### THE PROBLEM
Starting at the line that contains "Computed binding strength", please transcribe every line through the end of the entries, exactly and with no pictures.

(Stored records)
*** Begin section ***

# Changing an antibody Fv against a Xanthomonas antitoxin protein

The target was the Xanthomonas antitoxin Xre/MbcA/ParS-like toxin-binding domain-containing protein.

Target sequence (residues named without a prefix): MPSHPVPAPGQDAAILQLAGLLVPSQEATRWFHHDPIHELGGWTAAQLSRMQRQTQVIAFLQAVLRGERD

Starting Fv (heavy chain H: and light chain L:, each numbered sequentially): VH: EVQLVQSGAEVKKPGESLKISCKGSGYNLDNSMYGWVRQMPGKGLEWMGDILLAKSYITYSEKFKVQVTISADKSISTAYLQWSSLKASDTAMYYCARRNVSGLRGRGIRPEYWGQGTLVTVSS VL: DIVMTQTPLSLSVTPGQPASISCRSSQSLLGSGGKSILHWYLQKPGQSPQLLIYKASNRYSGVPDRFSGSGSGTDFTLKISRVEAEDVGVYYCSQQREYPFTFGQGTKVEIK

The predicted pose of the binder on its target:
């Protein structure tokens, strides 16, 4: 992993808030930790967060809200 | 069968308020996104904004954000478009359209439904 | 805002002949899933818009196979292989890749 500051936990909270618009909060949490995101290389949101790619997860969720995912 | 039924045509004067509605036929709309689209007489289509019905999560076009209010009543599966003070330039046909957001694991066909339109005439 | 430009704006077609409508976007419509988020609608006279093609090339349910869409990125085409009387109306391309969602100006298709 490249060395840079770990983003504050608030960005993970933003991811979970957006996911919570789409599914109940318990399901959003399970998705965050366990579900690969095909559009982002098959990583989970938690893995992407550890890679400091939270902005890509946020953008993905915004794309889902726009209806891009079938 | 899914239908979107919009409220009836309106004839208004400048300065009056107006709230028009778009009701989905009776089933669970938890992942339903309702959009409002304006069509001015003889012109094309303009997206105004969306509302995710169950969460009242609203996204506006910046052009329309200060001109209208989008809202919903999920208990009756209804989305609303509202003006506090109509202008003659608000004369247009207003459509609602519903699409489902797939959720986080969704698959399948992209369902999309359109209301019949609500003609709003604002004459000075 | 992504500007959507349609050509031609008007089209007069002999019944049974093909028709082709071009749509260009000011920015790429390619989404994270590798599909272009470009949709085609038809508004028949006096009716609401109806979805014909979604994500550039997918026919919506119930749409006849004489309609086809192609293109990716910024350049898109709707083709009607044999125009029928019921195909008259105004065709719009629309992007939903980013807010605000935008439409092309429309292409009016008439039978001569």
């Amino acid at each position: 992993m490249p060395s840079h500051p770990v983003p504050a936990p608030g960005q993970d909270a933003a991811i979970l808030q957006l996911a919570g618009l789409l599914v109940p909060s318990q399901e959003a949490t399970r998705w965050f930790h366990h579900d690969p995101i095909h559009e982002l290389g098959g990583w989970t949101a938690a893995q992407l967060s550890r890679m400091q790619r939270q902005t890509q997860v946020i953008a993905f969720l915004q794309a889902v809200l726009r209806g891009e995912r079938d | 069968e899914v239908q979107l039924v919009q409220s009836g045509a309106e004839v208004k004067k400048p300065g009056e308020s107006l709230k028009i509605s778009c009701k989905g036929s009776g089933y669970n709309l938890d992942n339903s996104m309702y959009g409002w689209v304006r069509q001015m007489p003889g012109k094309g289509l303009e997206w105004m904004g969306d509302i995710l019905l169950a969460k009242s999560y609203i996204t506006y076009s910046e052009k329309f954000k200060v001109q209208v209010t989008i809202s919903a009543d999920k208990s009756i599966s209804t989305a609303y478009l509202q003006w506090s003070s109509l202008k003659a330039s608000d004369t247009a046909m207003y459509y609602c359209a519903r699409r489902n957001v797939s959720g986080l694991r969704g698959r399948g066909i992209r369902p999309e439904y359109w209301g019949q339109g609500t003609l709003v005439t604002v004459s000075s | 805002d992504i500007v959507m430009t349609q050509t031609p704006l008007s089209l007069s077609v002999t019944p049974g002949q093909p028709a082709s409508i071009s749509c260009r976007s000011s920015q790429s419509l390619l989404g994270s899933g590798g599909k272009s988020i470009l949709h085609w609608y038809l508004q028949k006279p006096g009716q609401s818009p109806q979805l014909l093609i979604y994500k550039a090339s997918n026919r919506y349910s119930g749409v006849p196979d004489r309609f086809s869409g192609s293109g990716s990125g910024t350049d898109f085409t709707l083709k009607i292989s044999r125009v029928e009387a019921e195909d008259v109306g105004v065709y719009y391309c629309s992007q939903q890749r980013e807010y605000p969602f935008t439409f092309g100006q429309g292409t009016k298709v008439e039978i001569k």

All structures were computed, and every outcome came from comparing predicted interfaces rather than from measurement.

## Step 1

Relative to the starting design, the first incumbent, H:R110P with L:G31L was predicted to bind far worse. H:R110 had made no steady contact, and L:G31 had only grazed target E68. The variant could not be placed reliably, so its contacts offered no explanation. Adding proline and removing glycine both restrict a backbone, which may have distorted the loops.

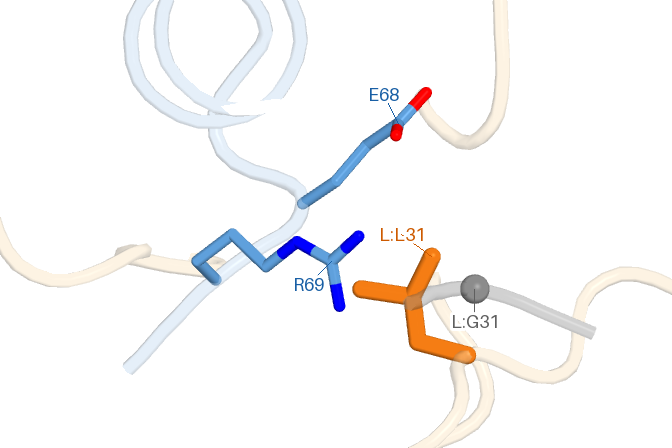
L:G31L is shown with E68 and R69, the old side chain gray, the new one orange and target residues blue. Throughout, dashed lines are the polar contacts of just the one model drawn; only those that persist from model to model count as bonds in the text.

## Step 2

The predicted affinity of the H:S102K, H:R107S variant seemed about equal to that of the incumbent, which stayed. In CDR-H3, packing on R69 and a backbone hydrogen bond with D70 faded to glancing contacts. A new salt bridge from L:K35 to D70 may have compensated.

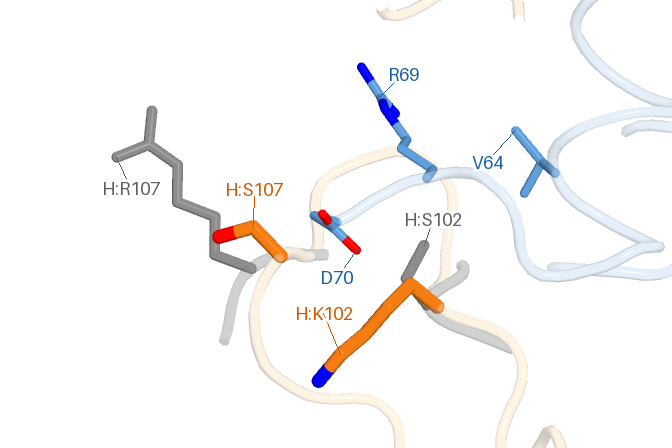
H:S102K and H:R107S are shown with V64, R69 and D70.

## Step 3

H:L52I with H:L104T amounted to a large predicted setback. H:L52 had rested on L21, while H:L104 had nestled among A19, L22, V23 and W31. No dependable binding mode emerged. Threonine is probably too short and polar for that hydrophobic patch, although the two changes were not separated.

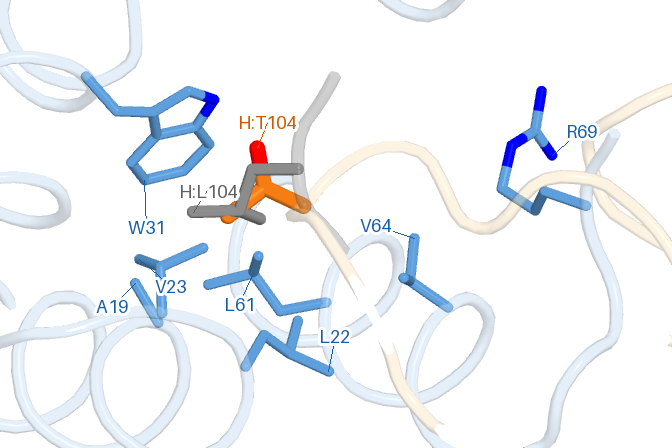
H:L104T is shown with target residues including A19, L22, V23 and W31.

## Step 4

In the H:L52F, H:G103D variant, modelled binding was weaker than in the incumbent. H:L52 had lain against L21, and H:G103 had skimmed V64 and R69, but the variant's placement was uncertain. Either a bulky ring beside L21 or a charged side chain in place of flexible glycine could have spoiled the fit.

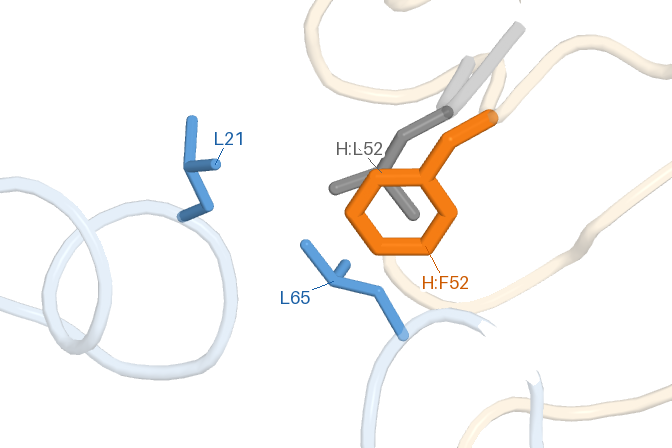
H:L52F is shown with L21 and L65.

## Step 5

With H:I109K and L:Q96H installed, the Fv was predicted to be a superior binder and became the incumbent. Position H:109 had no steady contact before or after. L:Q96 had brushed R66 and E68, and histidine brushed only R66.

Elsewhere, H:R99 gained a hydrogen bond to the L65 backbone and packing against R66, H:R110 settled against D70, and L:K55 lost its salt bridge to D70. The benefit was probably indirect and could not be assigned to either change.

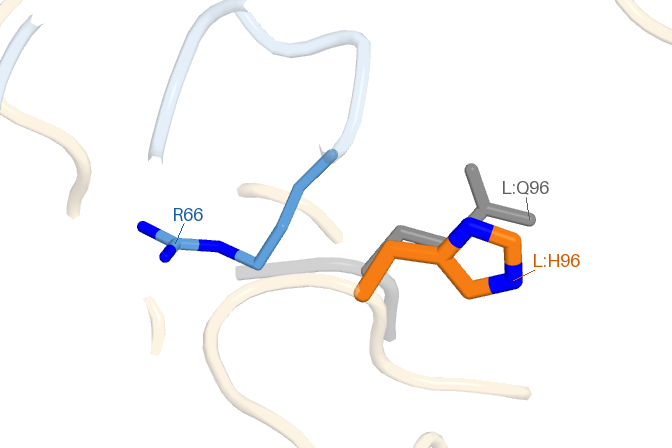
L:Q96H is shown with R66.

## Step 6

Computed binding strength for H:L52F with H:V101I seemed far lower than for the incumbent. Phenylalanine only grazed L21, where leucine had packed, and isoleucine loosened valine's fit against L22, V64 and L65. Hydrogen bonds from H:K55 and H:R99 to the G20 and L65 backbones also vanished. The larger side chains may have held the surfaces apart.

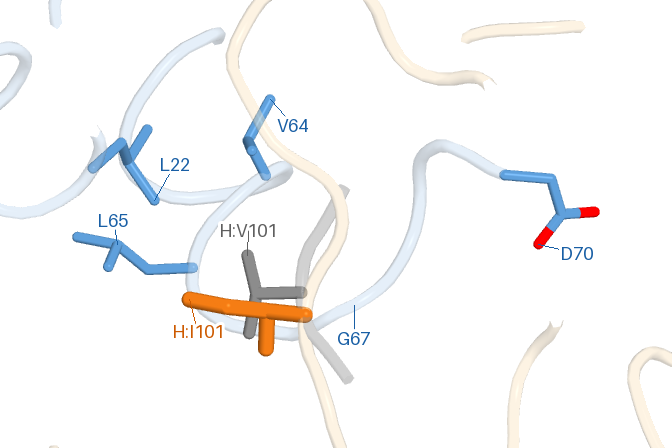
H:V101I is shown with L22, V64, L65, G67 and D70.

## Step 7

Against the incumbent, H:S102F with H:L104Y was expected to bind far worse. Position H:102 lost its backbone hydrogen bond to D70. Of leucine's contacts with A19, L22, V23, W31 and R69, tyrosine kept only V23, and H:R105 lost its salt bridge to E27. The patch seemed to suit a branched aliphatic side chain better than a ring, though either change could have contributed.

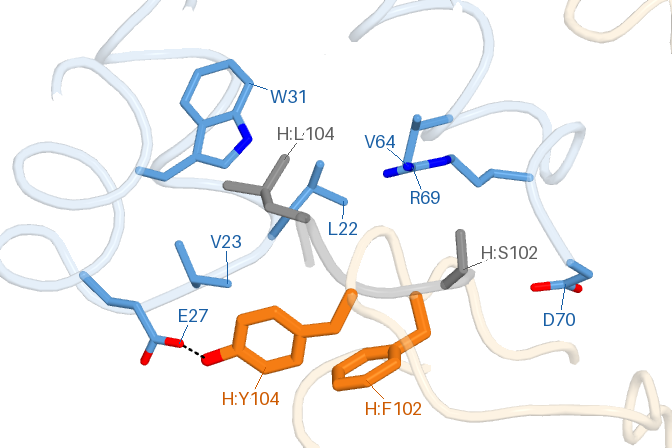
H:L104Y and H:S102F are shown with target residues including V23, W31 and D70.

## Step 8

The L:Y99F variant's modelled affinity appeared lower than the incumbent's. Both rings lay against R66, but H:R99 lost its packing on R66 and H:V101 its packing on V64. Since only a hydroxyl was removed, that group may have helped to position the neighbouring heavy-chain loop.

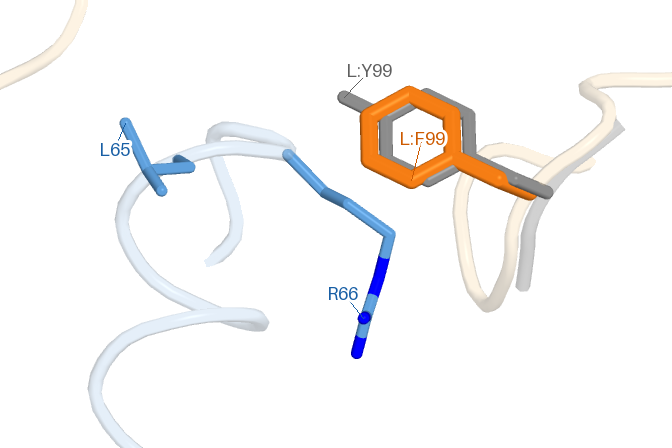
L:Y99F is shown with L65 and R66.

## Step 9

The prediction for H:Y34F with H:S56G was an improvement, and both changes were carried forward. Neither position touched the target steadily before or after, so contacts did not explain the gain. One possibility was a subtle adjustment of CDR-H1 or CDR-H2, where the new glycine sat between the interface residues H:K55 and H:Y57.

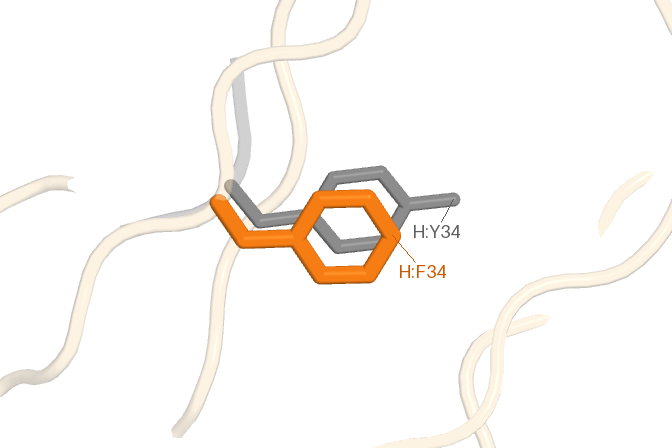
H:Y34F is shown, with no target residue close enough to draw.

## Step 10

*** End section ***

### SOLUTION TO THE PROBLEM
Computed binding strength for H:L52F with H:V101I seemed far lower than for the incumbent. Phenylalanine only grazed L21, where leucine had packed, and isoleucine loosened valine's fit against L22, V64 and L65. Hydrogen bonds from H:K55 and H:R99 to the G20 and L65 backbones also vanished. The larger side chains may have held the surfaces apart.

H:V101I is shown with L22, V64, L65, G67 and D70.

## Step 7

Against the incumbent, H:S102F with H:L104Y was expected to bind far worse. Position H:102 lost its backbone hydrogen bond to D70. Of leucine's contacts with A19, L22, V23, W31 and R69, tyrosine kept only V23, and H:R105 lost its salt bridge to E27. The patch seemed to suit a branched aliphatic side chain better than a ring, though either change could have contributed.

H:L104Y and H:S102F are shown with target residues including V23, W31 and D70.

## Step 8

The L:Y99F variant's modelled affinity appeared lower than the incumbent's. Both rings lay against R66, but H:R99 lost its packing on R66 and H:V101 its packing on V64. Since only a hydroxyl was removed, that group may have helped to position the neighbouring heavy-chain loop.

L:Y99F is shown with L65 and R66.

## Step 9

The prediction for H:Y34F with H:S56G was an improvement, and both changes were carried forward. Neither position touched the target steadily before or after, so contacts did not explain the gain. One possibility was a subtle adjustment of CDR-H1 or CDR-H2, where the new glycine sat between the interface residues H:K55 and H:Y57.

H:Y34F is shown, with no target residue close enough to draw.

## Step 10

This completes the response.